Сергей Николаевич. Когда я увидел комету Биелу, предсказанную Галлеем, я заплакал.
Верховцев. Причина уважительная, хотя для меня и не совсем понятная. А вы ее понимаете, господа?
Лунц. Да, конечно. Ведь Галлей мог ошибаться.
Верховцев. Что же, тогда нужно было бы рвать волосы от отчаяния?
Маруся. Вы преувеличиваете, Валентин.
Анна. А когда сына чуть не расстреляли, он остался совершенно спокоен.
Сергей Николаевич. В мире каждую секунду умирает по человеку, а во всей вселенной, вероятно, каждую секунду разрушается целый мир. Как же я могу плакать и приходить в отчаяние из-за смерти одного человека?
Верховцев. Так, Шмидт, не правда ли, это очень сильно, как раз по-вашему? Так что, если Николаю не удастся бежать, и его…
Сергей Николаевич. Конечно, это будет очень грустно, но…
Маруся. Не шутите так, Сергей Николаевич. Мне больно, когда я слышу такие шутки.
Сергей Николаевич. Да я и не шучу, милая Маруся. Вообще я никогда не умел шутить, хотя очень люблю, когда шутят другие, например Валентин.
Верховцев. Благодарю вас.
Житов. Это правда, Сергей Николаевич никогда не шутит.
Маруся (затуманиваясь). Тем хуже.
Верховцев. Что значит – заткнуть уши астрономической ватой! Хорошо, спокойно. Пусть весь мир взвоет, как собака…
Лунц. Когда молодой Будда увидел голодную тигрицу, он отдал ей себя, да. Он не сказал: я бог, я занят важными делами, а ты только голодный зверь, – он отдал ей себя!
Сергей Николаевич. Вы видите надпись (показывая на фронтон обсерватории): «Наес domus Uraniae est. Curae procul este profanae. Temnitur hic humilis tellus. Hinc ITUR AD ASTRO». Это значит: «Это храм Урании. Прочь, суетные заботы! Попирается здесь низменная земля – отсюда идут к звездам».
Верховцев. Да, но что вы разумеете под суетными заботами, уважаемый звездочет?

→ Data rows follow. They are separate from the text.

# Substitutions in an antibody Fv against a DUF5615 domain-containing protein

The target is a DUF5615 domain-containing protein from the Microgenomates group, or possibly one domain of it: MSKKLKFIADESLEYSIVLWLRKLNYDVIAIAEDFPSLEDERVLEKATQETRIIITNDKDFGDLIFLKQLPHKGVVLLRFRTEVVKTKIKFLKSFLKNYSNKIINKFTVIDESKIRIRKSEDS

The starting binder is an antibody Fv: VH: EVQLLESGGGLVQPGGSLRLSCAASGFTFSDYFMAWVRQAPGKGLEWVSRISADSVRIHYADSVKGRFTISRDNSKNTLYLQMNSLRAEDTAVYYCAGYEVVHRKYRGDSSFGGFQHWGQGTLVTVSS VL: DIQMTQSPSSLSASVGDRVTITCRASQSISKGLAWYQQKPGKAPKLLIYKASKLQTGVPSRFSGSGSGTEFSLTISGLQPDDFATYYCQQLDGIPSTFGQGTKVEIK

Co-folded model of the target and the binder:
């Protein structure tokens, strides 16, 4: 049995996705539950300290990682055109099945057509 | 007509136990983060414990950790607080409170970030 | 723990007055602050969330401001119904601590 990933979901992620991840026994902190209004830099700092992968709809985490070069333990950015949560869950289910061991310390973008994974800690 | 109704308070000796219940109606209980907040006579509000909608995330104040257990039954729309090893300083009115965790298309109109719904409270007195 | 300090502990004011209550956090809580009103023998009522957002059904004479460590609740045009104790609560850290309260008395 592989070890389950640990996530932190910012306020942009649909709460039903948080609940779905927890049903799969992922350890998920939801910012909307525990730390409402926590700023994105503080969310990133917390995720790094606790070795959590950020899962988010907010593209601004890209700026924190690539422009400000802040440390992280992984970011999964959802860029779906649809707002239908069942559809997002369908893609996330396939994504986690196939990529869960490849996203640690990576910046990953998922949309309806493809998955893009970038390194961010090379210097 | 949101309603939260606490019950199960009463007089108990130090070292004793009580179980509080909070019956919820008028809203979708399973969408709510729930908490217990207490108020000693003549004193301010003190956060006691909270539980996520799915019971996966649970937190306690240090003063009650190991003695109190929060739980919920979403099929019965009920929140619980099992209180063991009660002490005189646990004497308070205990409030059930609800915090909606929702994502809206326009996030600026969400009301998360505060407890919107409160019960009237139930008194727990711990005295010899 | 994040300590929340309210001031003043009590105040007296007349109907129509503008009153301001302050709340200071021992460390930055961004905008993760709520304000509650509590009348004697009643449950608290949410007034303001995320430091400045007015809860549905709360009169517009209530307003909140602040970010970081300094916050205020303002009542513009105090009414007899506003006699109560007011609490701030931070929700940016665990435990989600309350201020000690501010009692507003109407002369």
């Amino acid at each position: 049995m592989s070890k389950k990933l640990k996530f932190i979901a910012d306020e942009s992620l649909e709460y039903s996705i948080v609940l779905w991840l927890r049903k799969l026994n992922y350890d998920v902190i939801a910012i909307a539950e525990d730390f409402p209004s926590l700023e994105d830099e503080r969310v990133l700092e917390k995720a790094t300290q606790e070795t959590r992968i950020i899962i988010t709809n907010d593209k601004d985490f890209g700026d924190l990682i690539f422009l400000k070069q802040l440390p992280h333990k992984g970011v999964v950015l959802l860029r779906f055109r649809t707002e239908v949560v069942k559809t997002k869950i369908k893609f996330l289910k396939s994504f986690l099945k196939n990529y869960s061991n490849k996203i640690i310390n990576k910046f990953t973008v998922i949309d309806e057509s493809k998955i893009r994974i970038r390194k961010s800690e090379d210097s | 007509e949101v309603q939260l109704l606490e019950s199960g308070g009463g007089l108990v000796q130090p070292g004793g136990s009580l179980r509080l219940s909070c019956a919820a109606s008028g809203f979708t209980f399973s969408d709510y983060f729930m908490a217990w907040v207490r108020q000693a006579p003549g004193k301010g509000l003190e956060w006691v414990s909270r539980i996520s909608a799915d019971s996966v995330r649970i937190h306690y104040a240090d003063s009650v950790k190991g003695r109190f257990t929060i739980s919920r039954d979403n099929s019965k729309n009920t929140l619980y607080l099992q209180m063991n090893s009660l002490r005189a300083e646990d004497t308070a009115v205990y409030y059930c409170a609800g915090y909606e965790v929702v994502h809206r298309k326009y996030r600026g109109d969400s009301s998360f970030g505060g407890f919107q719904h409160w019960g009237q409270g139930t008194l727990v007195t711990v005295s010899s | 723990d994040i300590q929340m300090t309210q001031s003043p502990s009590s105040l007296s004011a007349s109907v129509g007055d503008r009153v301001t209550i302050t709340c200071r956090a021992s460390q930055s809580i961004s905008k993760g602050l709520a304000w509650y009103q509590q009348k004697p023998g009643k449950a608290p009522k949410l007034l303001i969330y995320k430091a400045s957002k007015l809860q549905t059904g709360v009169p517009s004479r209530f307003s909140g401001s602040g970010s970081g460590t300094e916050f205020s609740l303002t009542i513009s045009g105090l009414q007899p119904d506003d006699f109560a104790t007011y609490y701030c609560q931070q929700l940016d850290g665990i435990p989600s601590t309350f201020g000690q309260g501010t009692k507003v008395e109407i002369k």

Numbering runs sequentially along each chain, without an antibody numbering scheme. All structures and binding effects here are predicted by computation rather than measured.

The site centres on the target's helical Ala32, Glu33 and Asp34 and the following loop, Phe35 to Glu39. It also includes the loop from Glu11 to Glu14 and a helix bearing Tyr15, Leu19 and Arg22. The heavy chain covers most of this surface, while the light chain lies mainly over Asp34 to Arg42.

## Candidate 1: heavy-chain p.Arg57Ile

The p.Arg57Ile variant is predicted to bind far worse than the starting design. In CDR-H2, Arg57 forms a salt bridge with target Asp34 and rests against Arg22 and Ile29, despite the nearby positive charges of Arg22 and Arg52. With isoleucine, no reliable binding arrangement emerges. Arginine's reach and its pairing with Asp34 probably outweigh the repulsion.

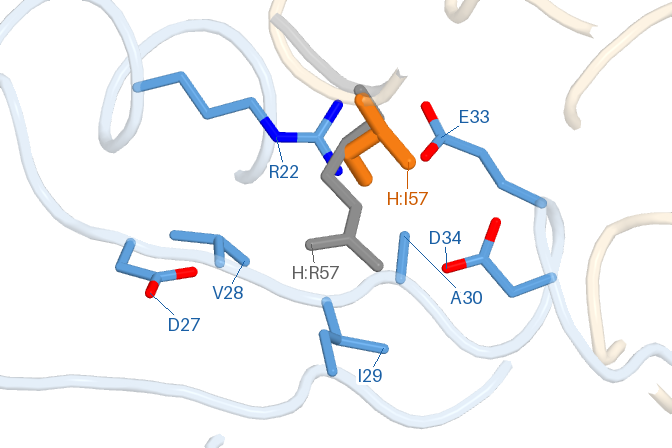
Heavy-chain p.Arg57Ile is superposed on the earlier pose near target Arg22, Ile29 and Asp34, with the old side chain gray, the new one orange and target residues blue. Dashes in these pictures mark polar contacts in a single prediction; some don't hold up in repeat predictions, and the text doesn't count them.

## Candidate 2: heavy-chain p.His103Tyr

Вот у меня ноги содраны до кости осколком… это тоже, по-вашему, суетная забота?
Анна. Конечно.
Сергей Николаевич. Да. Смерть, несправедливость, несчастья, все черные тени земли – вот суетные заботы.
Верховцев. Значит, явись завтра новый Наполеон, новый деспот, и зажми весь мир в железном кулаке – это тоже будет суетная забота?
Сергей Николаевич. Да… Я так думаю.
Верховцев (обводит всех взглядом и грубо смеется). Так вот оно что!
Анна. Это возмутительно! Это какие-то боги, которые предоставляют людям страдать, как им угодно, а сами…
Маруся. Трейч, почему вы ничего не возразите?
Трейч. Я слушаю.
Верховцев. Так может говорить только тот, кто живет на содержании у правительства и в полной безопасности сидит на своей крыше.
Сергей Николаевич (слегка краснея). Не всегда в безопасности, Валентин. Галилей умер в темнице. Джордано Бруно погиб на костре. Путь к звездам всегда орошен кровью.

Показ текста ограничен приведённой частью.